* **Task objective**
Scan the listing beneath this sentence. Report each line with the word "helix".

* **Recorded information**
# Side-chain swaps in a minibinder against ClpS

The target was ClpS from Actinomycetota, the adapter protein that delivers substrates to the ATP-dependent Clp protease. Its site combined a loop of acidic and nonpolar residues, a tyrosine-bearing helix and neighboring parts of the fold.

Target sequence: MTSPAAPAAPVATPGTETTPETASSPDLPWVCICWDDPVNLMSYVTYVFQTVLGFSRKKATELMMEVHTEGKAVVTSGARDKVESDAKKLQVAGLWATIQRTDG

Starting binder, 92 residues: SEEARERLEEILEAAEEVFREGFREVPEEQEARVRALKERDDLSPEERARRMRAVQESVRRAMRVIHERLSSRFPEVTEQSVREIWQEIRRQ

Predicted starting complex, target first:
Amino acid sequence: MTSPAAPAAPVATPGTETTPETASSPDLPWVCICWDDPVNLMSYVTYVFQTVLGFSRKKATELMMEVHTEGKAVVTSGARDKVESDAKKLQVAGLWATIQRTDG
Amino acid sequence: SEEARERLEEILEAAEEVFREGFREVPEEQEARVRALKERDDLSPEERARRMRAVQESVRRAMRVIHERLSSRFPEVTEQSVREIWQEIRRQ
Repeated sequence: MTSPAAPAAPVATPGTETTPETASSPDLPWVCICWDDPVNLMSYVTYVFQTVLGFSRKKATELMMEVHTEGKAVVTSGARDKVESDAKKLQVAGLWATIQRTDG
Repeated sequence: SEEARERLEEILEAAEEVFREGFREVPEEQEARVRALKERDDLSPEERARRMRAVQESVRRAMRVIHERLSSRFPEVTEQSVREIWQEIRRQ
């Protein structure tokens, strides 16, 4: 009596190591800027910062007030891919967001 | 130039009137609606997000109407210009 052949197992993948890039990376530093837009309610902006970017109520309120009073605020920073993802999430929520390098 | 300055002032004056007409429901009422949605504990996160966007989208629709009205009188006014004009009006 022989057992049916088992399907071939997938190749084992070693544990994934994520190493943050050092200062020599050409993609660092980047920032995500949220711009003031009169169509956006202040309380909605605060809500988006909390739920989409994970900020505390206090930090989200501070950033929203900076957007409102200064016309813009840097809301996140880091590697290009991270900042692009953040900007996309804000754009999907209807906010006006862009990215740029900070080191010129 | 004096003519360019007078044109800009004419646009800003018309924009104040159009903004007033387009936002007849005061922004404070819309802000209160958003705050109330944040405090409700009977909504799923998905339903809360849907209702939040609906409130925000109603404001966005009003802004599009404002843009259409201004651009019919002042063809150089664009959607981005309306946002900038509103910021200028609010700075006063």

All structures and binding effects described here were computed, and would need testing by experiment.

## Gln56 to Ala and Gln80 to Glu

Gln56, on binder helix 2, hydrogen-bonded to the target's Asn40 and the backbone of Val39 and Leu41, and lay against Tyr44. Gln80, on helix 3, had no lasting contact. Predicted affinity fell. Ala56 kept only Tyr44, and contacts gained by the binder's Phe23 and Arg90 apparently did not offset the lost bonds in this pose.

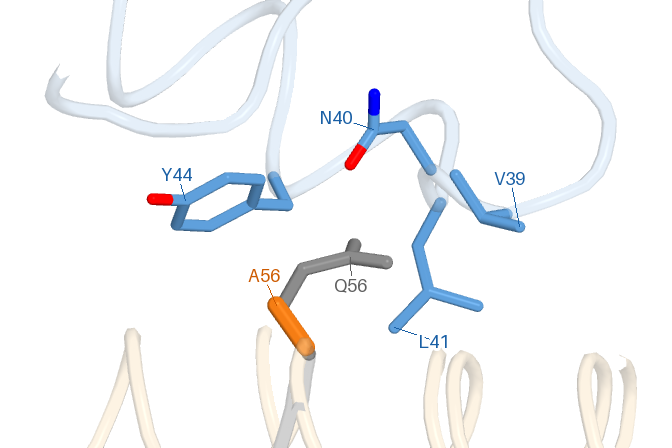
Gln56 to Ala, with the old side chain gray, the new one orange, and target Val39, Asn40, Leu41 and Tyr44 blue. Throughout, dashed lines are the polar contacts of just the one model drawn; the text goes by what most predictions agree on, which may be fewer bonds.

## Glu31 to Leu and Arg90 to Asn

* **Exercise response**
The target was ClpS from Actinomycetota, the adapter protein that delivers substrates to the ATP-dependent Clp protease. Its site combined a loop of acidic and nonpolar residues, a tyrosine-bearing helix and neighboring parts of the fold.
Gln56, on binder helix 2, hydrogen-bonded to the target's Asn40 and the backbone of Val39 and Leu41, and lay against Tyr44. Gln80, on helix 3, had no lasting contact. Predicted affinity fell. Ala56 kept only Tyr44, and contacts gained by the binder's Phe23 and Arg90 apparently did not offset the lost bonds in this pose.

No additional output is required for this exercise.